**Task prompt:** Scan the entries below for "predicted" and copy each line that holds it.

**Material provided:**
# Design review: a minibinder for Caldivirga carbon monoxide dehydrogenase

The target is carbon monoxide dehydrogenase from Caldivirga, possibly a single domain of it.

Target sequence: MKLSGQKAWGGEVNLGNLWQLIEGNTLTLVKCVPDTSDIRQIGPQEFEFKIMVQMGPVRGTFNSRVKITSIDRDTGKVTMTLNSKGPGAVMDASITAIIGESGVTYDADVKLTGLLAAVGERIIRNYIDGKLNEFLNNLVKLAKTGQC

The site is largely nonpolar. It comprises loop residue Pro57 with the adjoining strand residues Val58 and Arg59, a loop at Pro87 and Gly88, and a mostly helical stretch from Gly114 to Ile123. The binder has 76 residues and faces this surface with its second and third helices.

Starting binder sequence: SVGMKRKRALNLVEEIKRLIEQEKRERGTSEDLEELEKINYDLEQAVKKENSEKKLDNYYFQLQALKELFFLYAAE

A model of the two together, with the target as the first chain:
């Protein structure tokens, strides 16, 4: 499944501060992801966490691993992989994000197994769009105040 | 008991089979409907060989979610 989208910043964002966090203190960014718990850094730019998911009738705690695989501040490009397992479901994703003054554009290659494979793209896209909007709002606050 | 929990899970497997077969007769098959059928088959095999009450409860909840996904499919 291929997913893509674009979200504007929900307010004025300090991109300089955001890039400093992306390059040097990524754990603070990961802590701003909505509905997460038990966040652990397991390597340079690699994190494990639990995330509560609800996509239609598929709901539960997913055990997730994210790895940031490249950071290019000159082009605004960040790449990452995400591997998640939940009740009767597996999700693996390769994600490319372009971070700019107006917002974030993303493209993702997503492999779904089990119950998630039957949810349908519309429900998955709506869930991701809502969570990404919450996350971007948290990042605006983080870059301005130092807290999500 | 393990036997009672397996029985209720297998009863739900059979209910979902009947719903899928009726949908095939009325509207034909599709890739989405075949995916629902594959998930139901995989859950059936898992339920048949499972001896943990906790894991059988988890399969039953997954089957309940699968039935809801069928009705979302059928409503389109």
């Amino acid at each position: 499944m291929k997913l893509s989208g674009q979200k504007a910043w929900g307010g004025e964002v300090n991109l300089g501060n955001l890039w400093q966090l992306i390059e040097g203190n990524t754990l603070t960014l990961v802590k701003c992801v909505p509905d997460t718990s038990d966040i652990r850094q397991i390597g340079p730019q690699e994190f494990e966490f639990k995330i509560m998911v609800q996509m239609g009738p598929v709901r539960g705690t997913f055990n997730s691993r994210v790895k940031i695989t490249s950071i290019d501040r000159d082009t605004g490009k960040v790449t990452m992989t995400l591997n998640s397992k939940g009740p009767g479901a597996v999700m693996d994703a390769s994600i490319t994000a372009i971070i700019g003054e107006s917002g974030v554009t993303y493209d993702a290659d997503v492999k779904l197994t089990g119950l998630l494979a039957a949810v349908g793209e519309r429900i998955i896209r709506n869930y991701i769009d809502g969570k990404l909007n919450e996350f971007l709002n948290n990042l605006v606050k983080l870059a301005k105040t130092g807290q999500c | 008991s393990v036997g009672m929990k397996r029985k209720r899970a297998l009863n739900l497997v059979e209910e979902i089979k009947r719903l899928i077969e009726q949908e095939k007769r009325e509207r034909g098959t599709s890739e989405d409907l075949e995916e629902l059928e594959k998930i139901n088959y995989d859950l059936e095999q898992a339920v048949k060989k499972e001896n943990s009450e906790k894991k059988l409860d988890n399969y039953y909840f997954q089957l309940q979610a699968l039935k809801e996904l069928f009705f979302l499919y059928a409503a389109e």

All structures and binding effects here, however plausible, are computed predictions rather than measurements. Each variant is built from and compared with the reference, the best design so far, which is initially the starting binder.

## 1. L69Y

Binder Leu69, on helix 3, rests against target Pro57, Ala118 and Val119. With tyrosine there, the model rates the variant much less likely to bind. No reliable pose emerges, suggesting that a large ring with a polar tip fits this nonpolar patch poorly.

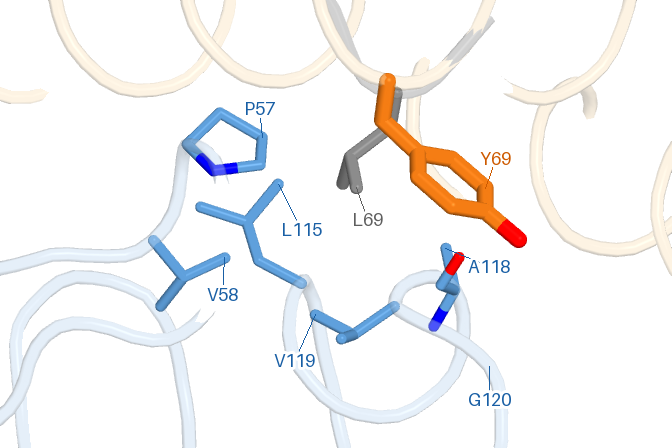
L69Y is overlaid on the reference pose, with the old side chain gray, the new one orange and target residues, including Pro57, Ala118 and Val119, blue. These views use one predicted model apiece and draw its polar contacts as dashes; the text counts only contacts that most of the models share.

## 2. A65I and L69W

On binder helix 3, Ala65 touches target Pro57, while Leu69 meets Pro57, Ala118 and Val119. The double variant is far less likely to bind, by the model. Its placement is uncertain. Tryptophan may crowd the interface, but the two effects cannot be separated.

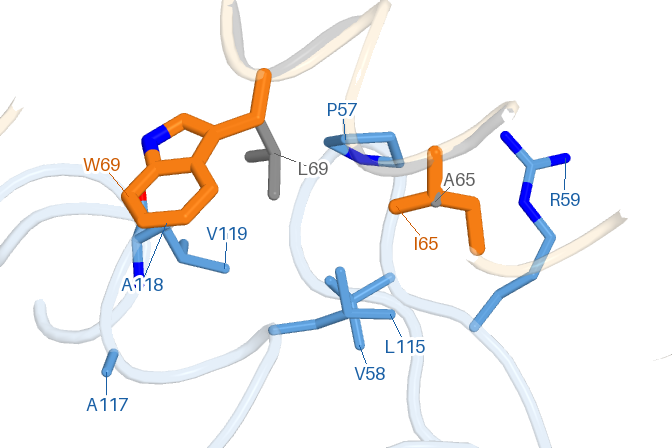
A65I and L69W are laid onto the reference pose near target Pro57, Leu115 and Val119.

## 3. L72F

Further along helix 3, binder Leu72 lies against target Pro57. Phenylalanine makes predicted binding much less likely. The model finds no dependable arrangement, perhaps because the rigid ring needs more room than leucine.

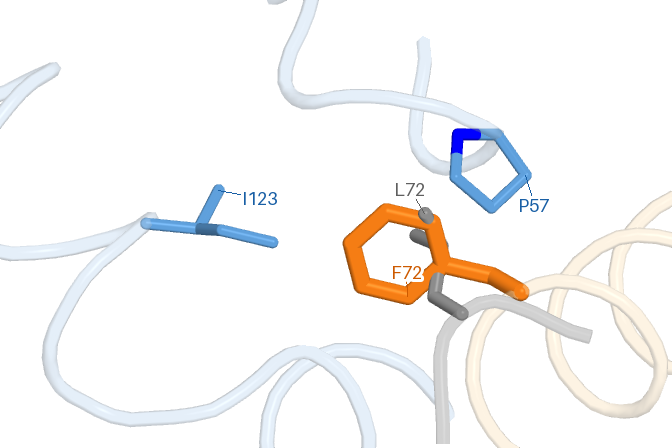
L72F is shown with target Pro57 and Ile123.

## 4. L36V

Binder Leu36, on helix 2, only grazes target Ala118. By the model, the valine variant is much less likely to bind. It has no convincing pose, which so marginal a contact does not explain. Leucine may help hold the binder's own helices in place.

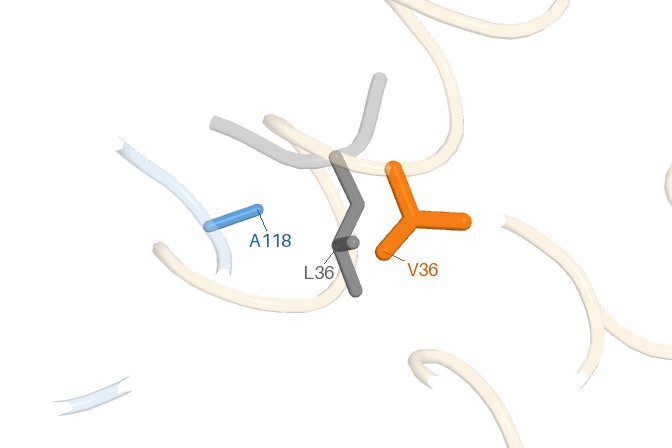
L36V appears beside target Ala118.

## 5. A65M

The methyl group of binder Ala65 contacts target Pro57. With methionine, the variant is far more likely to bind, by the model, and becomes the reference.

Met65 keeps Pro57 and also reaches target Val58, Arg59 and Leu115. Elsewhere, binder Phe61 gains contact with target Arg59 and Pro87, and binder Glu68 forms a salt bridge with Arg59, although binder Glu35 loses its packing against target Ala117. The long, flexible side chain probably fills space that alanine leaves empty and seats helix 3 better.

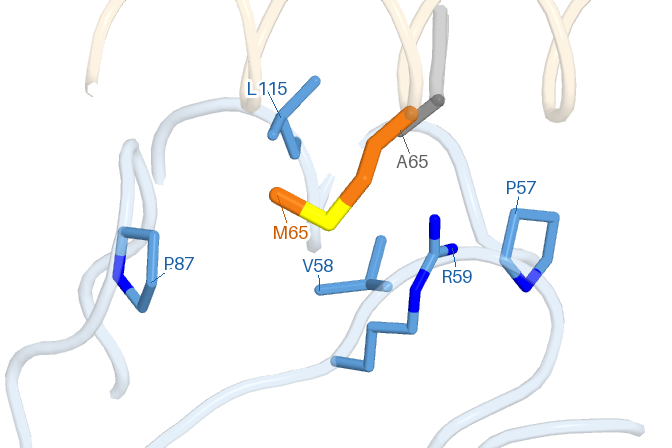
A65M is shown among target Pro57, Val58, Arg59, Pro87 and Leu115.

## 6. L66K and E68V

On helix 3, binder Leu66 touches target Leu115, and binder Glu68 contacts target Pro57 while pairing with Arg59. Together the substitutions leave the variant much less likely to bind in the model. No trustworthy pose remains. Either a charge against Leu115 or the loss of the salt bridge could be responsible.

**Your solution:**
L69Y is overlaid on the reference pose, with the old side chain gray, the new one orange and target residues, including Pro57, Ala118 and Val119, blue. These views use one predicted model apiece and draw its polar contacts as dashes; the text counts only contacts that most of the models share.
Further along helix 3, binder Leu72 lies against target Pro57. Phenylalanine makes predicted binding much less likely. The model finds no dependable arrangement, perhaps because the rigid ring needs more room than leucine.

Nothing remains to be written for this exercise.